=== Directions ===
Using the listing below, print the line containing "A: Neither; it", the line containing "Q: Could you", and each line between them, exactly and nothing else. Pictures stay out of the print.

=== The records ===

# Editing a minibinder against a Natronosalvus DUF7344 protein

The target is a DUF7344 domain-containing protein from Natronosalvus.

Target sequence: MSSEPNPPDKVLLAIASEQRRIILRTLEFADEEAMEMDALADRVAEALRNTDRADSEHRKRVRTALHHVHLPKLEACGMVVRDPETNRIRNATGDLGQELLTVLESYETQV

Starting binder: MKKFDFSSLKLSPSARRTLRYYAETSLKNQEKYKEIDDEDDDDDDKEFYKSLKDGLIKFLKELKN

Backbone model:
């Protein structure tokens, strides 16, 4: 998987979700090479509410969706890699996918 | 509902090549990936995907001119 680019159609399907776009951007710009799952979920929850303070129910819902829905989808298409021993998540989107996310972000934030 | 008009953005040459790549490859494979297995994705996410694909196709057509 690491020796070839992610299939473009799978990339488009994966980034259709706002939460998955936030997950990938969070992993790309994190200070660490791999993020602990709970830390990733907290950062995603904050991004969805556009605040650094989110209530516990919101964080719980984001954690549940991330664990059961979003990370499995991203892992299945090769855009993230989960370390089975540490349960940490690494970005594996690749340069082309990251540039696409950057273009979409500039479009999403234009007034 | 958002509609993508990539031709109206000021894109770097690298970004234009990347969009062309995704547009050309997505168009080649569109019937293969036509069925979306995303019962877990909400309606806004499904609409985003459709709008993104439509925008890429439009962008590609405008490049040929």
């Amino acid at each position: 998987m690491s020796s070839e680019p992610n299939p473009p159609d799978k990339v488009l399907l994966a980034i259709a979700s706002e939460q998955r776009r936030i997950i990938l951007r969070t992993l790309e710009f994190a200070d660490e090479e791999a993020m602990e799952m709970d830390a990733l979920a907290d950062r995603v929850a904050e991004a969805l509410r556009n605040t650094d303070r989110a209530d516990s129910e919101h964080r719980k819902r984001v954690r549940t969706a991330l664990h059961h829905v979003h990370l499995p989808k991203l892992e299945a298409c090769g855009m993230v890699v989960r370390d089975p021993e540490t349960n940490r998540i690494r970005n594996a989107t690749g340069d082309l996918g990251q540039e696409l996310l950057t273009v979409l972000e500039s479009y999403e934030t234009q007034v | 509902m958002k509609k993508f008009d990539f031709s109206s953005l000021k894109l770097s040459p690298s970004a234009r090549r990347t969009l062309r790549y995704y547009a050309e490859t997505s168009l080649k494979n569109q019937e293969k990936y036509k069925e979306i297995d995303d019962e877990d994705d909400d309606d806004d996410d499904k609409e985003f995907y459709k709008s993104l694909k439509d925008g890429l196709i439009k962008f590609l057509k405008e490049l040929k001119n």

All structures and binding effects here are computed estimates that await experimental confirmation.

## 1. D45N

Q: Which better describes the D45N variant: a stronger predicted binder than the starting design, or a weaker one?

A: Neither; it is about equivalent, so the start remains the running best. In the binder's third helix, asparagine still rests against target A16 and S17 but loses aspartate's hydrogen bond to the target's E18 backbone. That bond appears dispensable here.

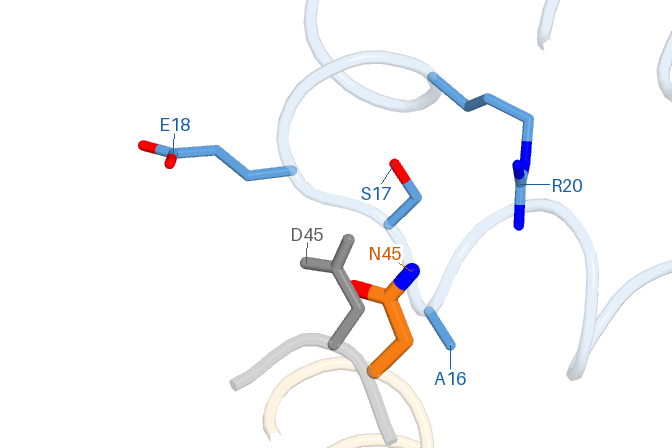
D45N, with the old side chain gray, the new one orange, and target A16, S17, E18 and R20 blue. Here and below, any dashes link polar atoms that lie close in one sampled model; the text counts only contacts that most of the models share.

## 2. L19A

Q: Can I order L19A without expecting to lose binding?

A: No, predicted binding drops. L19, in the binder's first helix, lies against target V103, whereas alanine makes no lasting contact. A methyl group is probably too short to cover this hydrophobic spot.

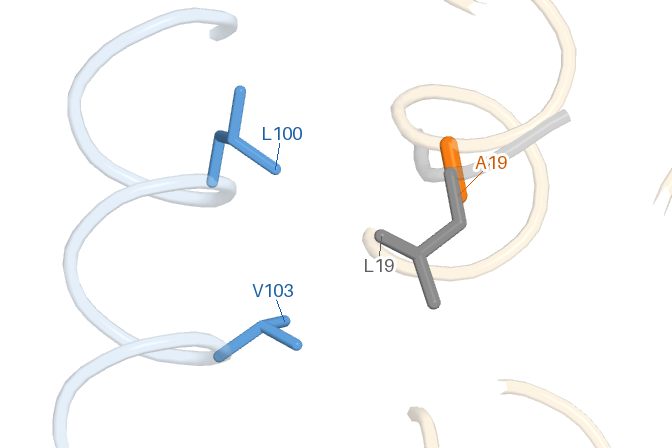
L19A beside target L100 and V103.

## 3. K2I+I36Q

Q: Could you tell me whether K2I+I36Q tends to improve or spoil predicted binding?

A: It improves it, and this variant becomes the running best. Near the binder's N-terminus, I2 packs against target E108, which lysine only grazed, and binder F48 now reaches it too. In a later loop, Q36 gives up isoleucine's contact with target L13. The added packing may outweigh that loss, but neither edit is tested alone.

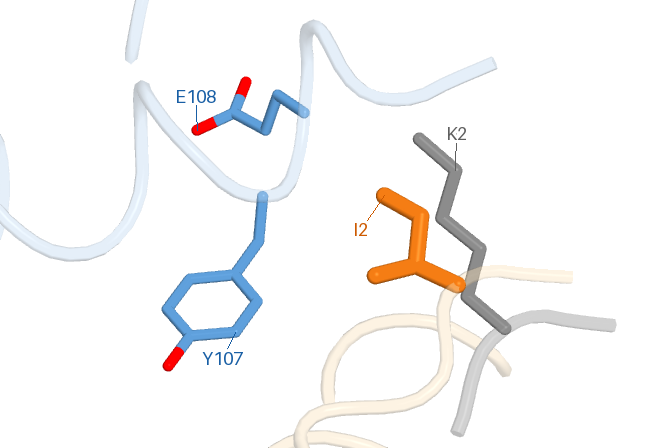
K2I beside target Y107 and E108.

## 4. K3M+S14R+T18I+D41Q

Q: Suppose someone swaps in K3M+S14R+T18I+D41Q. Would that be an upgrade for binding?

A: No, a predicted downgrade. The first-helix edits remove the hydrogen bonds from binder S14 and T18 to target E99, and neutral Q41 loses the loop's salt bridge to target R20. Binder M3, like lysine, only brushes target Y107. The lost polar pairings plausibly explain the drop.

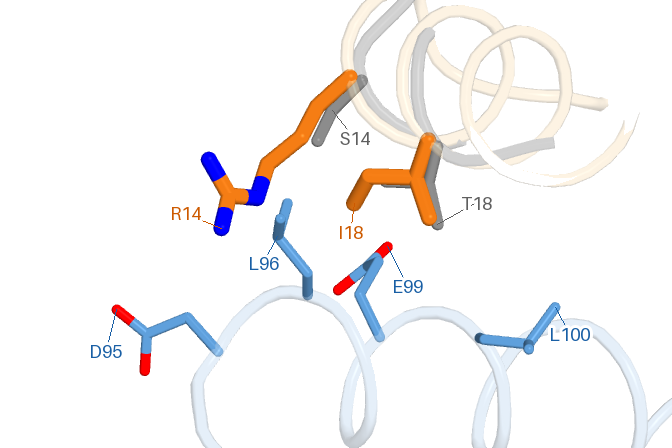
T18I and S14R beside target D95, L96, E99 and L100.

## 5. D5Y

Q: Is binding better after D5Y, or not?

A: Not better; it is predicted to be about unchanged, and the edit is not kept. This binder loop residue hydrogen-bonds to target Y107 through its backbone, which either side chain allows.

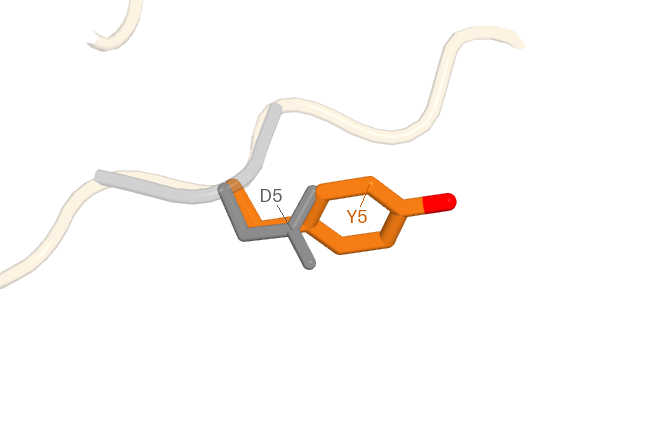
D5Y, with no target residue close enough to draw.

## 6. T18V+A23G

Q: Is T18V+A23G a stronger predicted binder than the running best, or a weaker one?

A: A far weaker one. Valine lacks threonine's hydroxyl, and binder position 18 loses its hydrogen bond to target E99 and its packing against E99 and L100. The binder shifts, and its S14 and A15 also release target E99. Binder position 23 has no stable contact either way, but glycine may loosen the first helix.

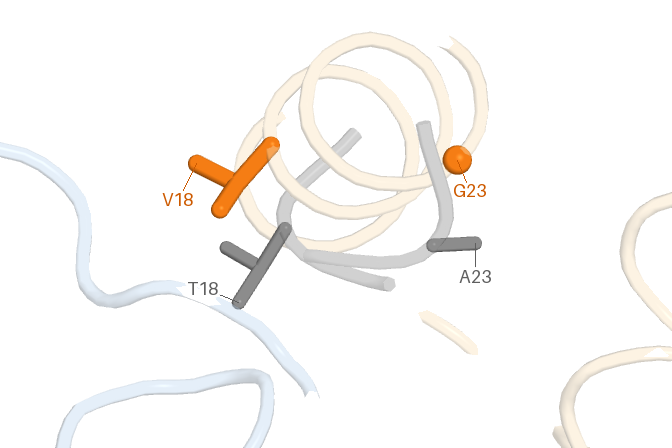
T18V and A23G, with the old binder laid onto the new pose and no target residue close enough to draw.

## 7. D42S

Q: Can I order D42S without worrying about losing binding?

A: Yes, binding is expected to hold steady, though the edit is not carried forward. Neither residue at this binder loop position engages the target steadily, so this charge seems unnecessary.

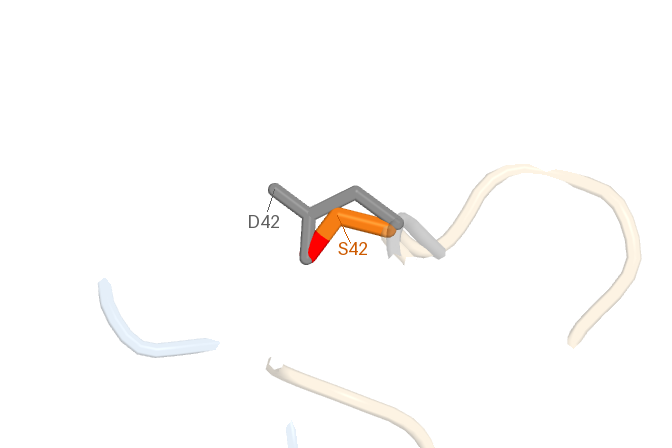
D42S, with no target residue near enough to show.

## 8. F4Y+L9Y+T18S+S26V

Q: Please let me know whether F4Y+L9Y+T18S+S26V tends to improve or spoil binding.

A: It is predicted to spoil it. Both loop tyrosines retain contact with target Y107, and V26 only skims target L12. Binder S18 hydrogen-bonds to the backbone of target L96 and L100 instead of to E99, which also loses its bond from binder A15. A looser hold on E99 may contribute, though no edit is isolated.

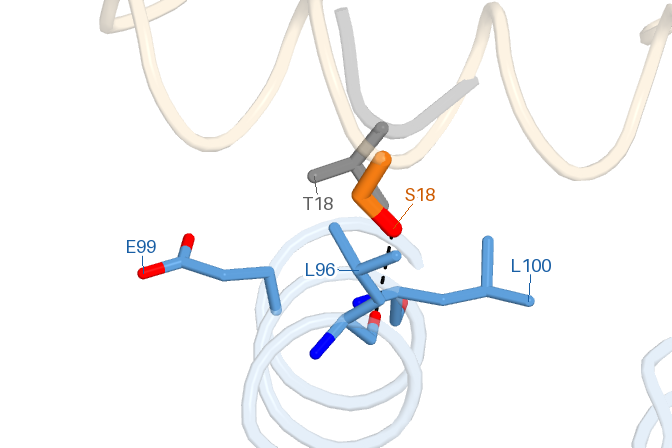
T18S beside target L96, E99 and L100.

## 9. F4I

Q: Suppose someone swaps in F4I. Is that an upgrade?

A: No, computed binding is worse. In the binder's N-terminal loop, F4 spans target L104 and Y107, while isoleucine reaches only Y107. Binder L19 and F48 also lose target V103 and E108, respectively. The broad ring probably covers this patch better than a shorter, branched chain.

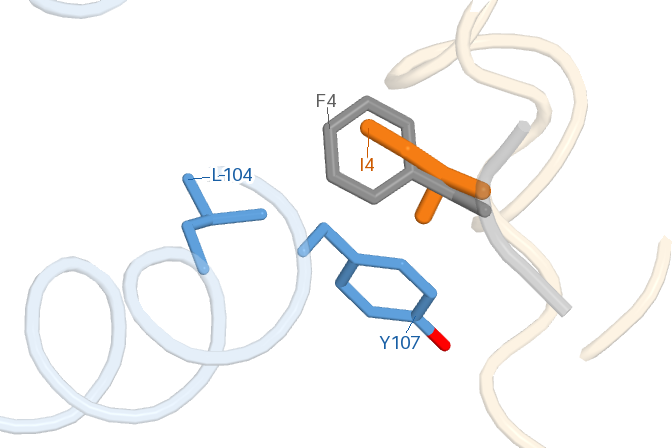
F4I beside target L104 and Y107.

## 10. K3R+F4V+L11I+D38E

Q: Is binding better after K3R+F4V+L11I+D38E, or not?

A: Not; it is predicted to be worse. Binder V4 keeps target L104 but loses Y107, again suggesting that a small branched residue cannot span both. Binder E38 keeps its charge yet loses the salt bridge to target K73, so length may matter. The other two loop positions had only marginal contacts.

=== Completed exercise ===
A: Neither; it is about equivalent, so the start remains the running best. In the binder's third helix, asparagine still rests against target A16 and S17 but loses aspartate's hydrogen bond to the target's E18 backbone. That bond appears dispensable here.

D45N, with the old side chain gray, the new one orange, and target A16, S17, E18 and R20 blue. Here and below, any dashes link polar atoms that lie close in one sampled model; the text counts only contacts that most of the models share.

## 2. L19A

Q: Can I order L19A without expecting to lose binding?

A: No, predicted binding drops. L19, in the binder's first helix, lies against target V103, whereas alanine makes no lasting contact. A methyl group is probably too short to cover this hydrophobic spot.

L19A beside target L100 and V103.

## 3. K2I+I36Q

Q: Could you tell me whether K2I+I36Q tends to improve or spoil predicted binding?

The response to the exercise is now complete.